All these social scarcities, all these paucities in justice, are symptoms of a capitalist system designed to incite fear and panic among voters, to polarize us from each other, to strip away our sense of community and oneness with each other, and to degrade our humanity.
I’m not doing it. I’m not playing into a system where the goal is to pit us against each other, to wind us up using fear-tightened springs, and watch us go at each other like terrified gladiators while Mitch McConnell and his ilk jeer at us from the crowd.
Trump is an icon of artificial scarcity. He is a living, breathing (surely not very well, at the moment) incarnation of the desperate shells of people the system was designed to reduce us to. I’m not going to indulge his game, and I’m not going to play by the rules set up by a despot class to extract and harvest anger from us. I’m not giving their system any crude oil.
I refuse to wish suffering on Trump. I don’t really want him to be functional. And whether the world would be a better place if he died from COVID — well, that depends entirely on how such an event would impact the most vulnerable members of our society, which is kind of impossible to predict.

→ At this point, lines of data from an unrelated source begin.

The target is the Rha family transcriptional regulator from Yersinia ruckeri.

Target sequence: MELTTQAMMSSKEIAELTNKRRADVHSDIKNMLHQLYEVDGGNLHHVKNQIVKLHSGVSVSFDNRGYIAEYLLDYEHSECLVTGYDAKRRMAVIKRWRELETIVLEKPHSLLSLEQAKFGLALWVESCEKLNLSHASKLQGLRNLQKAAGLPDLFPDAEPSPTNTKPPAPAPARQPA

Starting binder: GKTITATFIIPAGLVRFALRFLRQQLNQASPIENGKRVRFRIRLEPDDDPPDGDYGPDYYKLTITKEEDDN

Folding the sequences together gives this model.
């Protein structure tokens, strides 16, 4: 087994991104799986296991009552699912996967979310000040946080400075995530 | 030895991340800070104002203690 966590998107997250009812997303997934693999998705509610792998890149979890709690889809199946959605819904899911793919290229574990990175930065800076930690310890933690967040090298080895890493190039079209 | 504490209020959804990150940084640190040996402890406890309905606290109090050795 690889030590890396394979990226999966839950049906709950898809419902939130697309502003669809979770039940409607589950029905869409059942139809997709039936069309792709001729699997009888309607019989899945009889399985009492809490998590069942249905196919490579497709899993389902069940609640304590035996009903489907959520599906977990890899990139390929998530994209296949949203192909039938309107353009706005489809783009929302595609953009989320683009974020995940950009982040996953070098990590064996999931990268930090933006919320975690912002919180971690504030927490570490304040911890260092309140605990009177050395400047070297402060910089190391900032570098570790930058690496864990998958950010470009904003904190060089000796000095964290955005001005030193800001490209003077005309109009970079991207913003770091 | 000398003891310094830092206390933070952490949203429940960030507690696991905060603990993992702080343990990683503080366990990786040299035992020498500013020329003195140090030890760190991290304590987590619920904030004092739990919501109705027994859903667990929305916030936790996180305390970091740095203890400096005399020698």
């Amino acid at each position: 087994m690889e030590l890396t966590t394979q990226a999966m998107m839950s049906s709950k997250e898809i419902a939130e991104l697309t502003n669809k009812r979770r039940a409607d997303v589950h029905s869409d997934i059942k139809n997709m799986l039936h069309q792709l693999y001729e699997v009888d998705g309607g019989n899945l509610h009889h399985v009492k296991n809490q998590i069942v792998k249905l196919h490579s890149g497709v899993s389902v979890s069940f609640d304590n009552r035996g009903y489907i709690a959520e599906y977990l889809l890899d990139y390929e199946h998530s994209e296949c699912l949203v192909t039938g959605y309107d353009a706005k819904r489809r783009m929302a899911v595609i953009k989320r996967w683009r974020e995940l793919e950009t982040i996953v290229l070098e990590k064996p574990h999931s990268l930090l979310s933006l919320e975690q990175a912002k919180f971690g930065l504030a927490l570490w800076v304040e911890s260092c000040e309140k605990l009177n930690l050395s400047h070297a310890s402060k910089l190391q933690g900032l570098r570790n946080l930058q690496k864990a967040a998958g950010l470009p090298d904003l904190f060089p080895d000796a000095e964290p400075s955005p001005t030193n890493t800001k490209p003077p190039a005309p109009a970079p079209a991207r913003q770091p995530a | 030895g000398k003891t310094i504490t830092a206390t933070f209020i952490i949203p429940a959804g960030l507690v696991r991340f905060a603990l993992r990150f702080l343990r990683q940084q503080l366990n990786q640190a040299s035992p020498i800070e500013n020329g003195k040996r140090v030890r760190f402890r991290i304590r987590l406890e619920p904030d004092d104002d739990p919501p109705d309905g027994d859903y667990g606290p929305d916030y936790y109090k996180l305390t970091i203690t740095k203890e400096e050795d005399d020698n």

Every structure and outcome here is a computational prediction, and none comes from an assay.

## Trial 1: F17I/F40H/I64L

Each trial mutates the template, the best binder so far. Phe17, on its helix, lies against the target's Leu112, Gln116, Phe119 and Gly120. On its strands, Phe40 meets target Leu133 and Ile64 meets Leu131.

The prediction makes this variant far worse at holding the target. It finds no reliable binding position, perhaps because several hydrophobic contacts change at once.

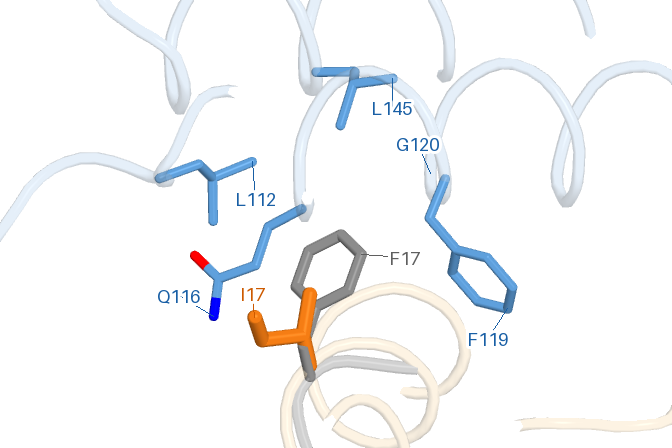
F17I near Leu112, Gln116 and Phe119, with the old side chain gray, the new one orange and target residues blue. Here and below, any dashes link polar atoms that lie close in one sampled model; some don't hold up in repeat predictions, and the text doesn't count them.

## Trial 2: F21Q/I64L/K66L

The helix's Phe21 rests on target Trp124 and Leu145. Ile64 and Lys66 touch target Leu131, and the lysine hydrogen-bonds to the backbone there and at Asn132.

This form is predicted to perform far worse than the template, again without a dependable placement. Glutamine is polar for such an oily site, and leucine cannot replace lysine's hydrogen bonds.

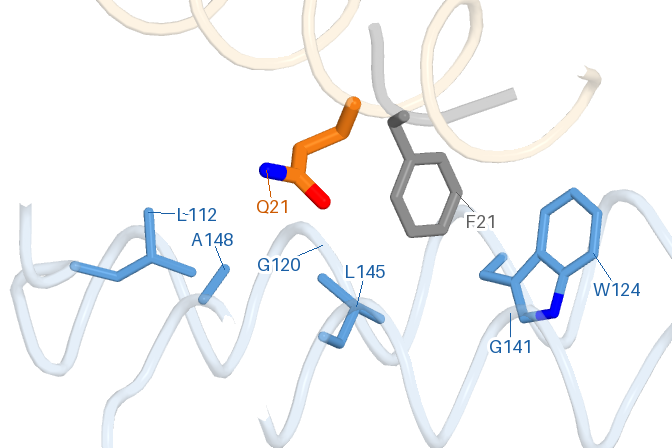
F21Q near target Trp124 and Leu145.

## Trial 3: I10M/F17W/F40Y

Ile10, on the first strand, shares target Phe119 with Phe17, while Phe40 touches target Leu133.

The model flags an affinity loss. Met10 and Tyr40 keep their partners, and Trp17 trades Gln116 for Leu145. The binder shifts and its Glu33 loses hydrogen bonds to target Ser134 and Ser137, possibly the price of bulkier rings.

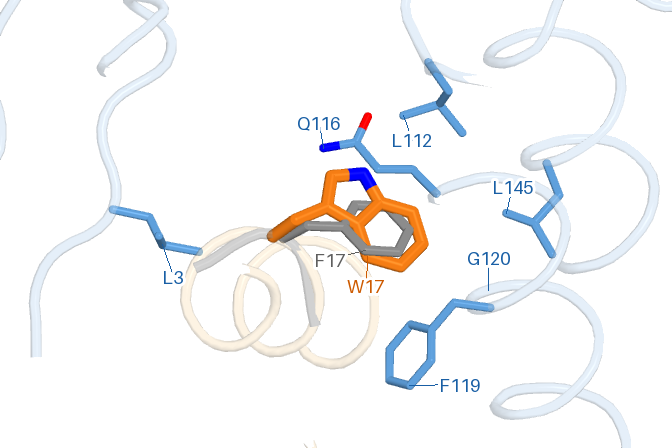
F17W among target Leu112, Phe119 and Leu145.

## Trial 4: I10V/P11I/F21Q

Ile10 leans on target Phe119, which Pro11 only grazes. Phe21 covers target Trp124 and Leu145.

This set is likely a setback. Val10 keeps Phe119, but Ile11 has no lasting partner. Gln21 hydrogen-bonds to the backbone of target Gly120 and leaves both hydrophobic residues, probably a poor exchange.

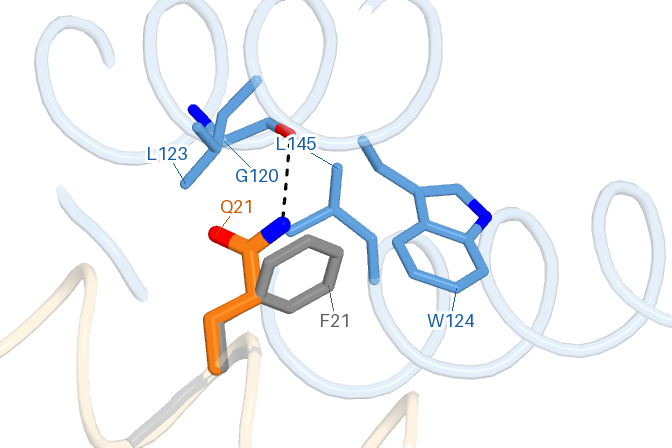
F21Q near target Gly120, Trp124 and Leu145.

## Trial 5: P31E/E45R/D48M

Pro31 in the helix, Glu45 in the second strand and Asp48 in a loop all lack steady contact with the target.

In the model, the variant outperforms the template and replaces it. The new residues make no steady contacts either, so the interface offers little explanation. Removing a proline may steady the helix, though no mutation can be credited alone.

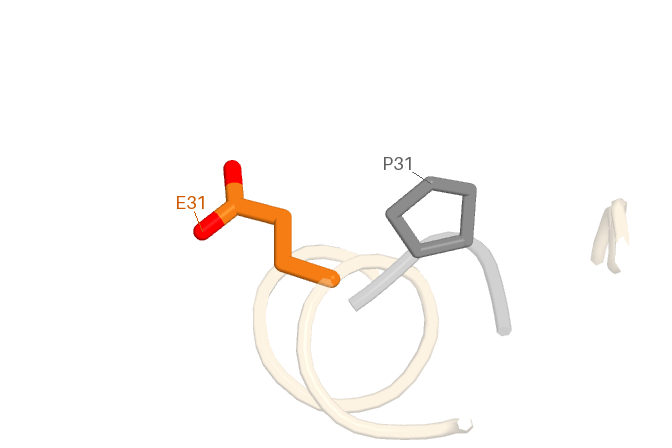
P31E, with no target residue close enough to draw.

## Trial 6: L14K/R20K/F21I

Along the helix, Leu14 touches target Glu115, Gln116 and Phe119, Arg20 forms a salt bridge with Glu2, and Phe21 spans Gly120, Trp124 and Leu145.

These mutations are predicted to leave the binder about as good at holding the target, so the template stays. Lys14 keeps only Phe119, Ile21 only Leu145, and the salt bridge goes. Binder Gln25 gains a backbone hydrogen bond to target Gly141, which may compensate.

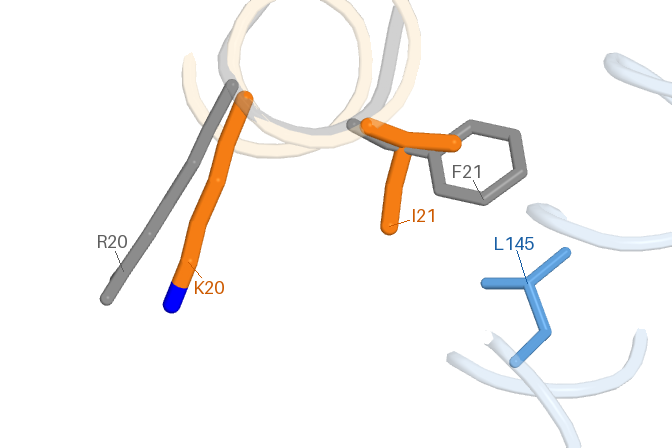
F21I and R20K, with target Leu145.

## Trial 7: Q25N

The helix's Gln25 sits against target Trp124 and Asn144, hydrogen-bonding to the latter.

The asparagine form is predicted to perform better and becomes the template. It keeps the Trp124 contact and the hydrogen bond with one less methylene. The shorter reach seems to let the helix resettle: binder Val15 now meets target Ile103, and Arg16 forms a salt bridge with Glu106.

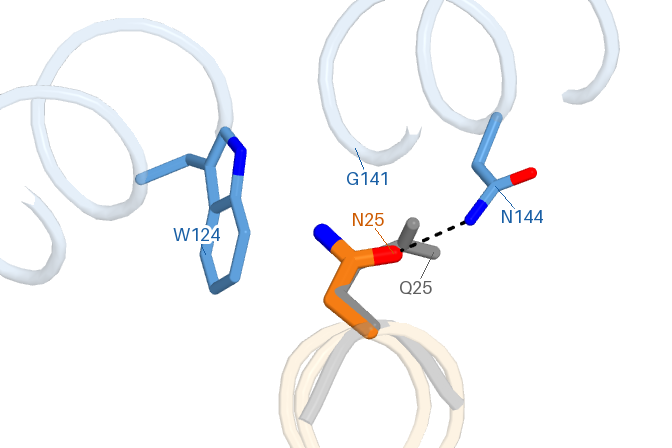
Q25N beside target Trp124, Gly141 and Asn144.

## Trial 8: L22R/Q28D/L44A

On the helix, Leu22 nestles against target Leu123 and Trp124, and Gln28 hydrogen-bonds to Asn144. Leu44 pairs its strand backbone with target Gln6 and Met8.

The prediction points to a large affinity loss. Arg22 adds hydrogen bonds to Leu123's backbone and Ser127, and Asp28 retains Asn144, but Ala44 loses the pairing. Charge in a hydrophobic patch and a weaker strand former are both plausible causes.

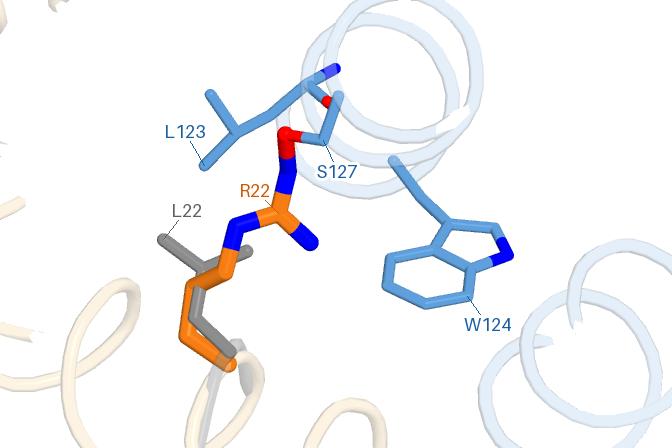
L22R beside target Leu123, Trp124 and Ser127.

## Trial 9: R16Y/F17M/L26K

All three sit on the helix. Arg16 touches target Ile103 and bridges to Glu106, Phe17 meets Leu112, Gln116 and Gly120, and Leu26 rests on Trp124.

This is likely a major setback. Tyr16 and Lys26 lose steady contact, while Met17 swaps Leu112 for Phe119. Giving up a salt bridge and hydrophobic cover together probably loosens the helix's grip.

The fact that he contracted COVID from his own feckless and stupid actions seems like a poetic form of universal justice, but it’s not. It’s just the logical result of a cause-and-effect process. You refuse to protect yourself against something dangerous, and you will probably fall prey to it. There’s no beauty in the fact that Trump got sick. It was probably inevitable.
I don’t take joy in Trump’s suffering. I don’t wish him harm. I don’t wish him well. I wish him nothing.